■ Exercise requirements: Set down a word-for-word copy of the data below, limited to the lines from the first through the line with "structure tokens, strides".
########
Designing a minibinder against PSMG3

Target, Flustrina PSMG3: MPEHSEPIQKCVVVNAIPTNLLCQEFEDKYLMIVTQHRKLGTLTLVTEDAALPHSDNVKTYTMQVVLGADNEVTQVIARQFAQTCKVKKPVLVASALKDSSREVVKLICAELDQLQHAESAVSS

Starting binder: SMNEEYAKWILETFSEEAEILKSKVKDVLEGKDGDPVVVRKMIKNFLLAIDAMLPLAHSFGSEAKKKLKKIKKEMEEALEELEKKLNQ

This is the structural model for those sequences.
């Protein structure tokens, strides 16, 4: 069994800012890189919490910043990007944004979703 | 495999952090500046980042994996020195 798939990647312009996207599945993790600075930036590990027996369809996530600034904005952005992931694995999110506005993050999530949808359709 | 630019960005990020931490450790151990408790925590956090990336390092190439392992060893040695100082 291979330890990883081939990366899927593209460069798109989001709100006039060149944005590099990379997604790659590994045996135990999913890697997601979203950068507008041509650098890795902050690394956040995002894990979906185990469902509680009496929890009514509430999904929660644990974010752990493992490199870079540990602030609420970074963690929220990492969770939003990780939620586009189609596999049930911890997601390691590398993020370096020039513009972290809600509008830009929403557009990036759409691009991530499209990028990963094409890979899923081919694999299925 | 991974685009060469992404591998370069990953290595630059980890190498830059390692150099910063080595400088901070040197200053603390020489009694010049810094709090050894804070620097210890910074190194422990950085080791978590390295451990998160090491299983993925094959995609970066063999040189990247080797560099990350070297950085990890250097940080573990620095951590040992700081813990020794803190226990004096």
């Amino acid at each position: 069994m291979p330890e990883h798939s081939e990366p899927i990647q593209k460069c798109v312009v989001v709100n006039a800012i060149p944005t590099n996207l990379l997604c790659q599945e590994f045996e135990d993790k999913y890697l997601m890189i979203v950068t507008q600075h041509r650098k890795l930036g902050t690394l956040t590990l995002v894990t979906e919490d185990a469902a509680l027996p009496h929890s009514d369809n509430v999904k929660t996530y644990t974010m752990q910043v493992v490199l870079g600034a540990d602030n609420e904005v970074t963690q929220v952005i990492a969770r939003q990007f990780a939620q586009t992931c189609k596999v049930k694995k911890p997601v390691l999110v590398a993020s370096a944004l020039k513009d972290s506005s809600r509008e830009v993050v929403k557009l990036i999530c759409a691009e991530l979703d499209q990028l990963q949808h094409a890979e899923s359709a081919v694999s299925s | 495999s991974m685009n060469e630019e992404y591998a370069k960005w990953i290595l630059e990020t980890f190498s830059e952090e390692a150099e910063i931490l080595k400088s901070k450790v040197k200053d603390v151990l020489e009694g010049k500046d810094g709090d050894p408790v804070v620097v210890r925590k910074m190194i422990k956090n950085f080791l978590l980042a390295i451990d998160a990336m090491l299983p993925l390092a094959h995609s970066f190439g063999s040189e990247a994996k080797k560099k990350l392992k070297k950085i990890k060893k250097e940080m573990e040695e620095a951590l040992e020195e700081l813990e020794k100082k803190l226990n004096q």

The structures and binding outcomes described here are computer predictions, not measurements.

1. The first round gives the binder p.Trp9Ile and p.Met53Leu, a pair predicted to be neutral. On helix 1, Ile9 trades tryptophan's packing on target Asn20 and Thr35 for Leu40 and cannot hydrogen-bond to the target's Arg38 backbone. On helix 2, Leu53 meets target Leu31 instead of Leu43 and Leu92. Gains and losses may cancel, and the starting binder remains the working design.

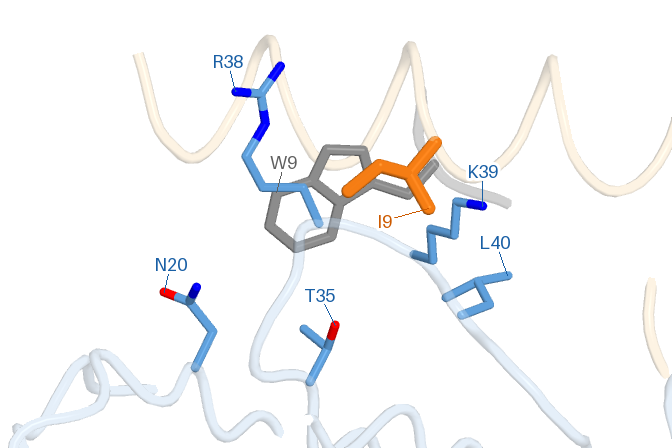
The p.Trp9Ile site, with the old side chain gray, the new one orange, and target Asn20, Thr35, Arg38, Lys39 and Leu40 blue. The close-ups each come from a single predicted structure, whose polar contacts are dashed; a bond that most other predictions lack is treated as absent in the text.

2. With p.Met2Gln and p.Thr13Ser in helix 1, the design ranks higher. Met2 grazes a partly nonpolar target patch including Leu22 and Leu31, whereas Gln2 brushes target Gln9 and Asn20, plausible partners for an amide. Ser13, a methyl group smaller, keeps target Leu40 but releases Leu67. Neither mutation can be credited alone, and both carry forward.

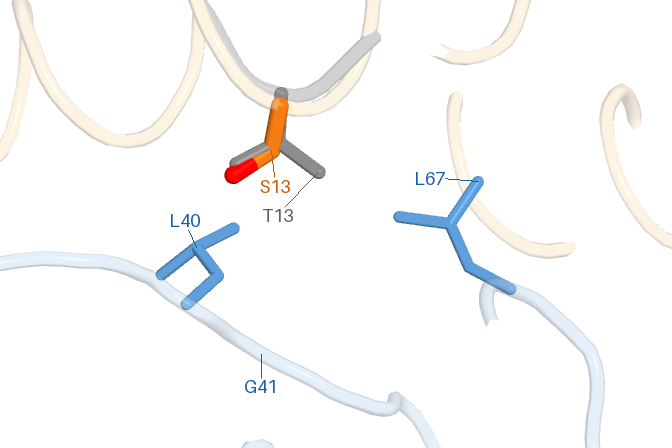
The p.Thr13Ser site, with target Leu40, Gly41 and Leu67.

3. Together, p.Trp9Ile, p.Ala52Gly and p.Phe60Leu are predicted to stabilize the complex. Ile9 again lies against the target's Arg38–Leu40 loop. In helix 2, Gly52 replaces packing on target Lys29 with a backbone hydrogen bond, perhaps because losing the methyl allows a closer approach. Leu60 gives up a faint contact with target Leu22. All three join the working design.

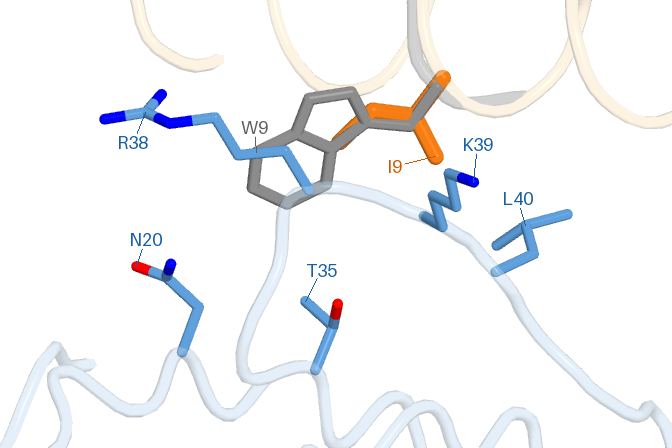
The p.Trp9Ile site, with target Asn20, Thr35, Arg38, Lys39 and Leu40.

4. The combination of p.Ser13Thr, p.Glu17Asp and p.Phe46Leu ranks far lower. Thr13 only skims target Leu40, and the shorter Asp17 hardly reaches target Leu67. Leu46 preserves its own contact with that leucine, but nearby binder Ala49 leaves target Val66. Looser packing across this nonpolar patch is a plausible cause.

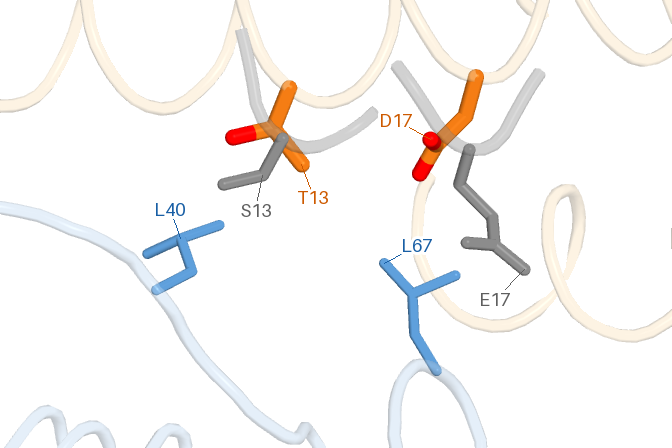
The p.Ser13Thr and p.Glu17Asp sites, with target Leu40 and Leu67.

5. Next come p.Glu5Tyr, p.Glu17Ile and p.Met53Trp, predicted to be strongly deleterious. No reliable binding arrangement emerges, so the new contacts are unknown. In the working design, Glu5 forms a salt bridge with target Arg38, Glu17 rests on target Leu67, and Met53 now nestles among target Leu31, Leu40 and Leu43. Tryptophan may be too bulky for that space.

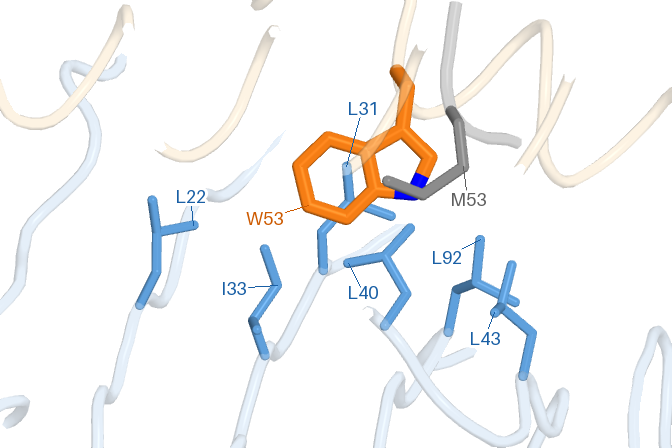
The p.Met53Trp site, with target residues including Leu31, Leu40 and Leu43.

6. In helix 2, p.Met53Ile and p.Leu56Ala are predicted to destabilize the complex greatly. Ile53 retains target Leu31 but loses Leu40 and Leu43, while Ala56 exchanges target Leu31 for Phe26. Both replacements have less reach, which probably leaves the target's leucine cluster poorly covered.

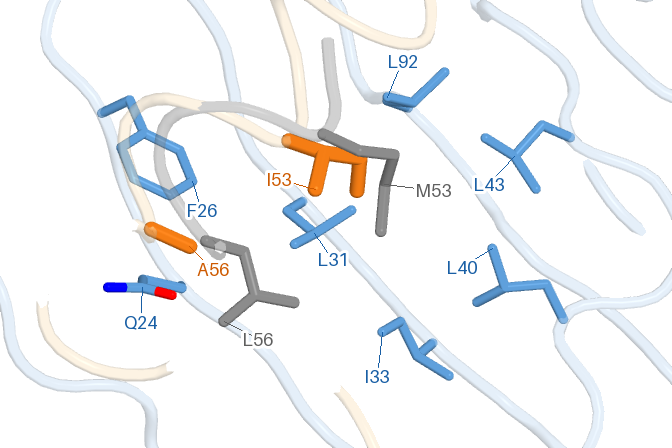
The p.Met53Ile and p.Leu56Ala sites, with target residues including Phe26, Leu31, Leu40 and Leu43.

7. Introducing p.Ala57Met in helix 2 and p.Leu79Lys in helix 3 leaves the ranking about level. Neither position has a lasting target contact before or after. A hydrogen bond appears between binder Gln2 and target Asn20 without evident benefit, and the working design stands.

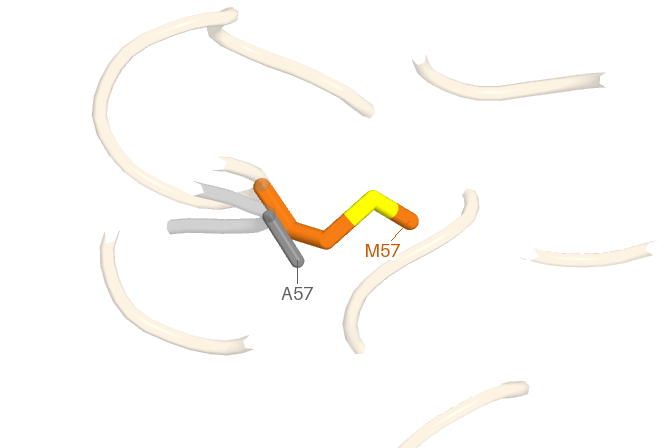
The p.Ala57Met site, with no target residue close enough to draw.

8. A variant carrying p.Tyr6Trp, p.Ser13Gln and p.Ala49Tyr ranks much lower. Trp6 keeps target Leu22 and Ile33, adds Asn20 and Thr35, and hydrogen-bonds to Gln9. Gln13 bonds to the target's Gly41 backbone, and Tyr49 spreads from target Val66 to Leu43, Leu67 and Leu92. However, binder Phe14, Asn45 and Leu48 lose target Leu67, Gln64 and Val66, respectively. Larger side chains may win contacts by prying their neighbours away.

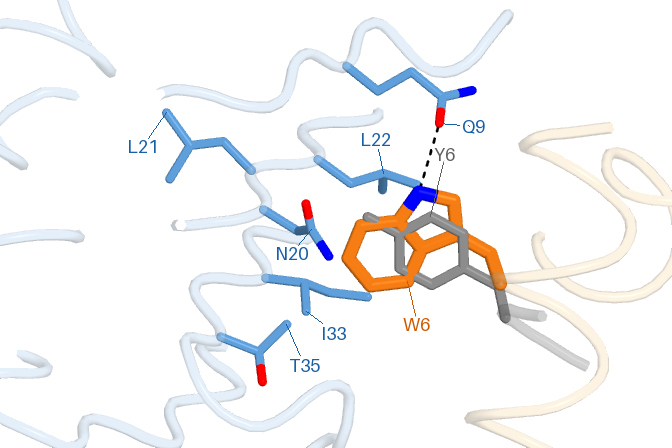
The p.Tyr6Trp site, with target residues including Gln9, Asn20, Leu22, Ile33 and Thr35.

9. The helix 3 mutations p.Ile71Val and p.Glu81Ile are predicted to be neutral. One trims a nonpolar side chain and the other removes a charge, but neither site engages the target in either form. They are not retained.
########
■ Final answer:
Designing a minibinder against PSMG3

Target, Flustrina PSMG3: MPEHSEPIQKCVVVNAIPTNLLCQEFEDKYLMIVTQHRKLGTLTLVTEDAALPHSDNVKTYTMQVVLGADNEVTQVIARQFAQTCKVKKPVLVASALKDSSREVVKLICAELDQLQHAESAVSS

Starting binder: SMNEEYAKWILETFSEEAEILKSKVKDVLEGKDGDPVVVRKMIKNFLLAIDAMLPLAHSFGSEAKKKLKKIKKEMEEALEELEKKLNQ

This is the structural model for those sequences.
């Protein structure tokens, strides 16, 4: 069994800012890189919490910043990007944004979703 | 495999952090500046980042994996020195 798939990647312009996207599945993790600075930036590990027996369809996530600034904005952005992931694995999110506005993050999530949808359709 | 630019960005990020931490450790151990408790925590956090990336390092190439392992060893040695100082 291979330890990883081939990366899927593209460069798109989001709100006039060149944005590099990379997604790659590994045996135990999913890697997601979203950068507008041509650098890795902050690394956040995002894990979906185990469902509680009496929890009514509430999904929660644990974010752990493992490199870079540990602030609420970074963690929220990492969770939003990780939620586009189609596999049930911890997601390691590398993020370096020039513009972290809600509008830009929403557009990036759409691009991530499209990028990963094409890979899923081919694999299925 | 991974685009060469992404591998370069990953290595630059980890190498830059390692150099910063080595400088901070040197200053603390020489009694010049810094709090050894804070620097210890910074190194422990950085080791978590390295451990998160090491299983993925094959995609970066063999040189990247080797560099990350070297950085990890250097940080573990620095951590040992700081813990020794803190226990004096």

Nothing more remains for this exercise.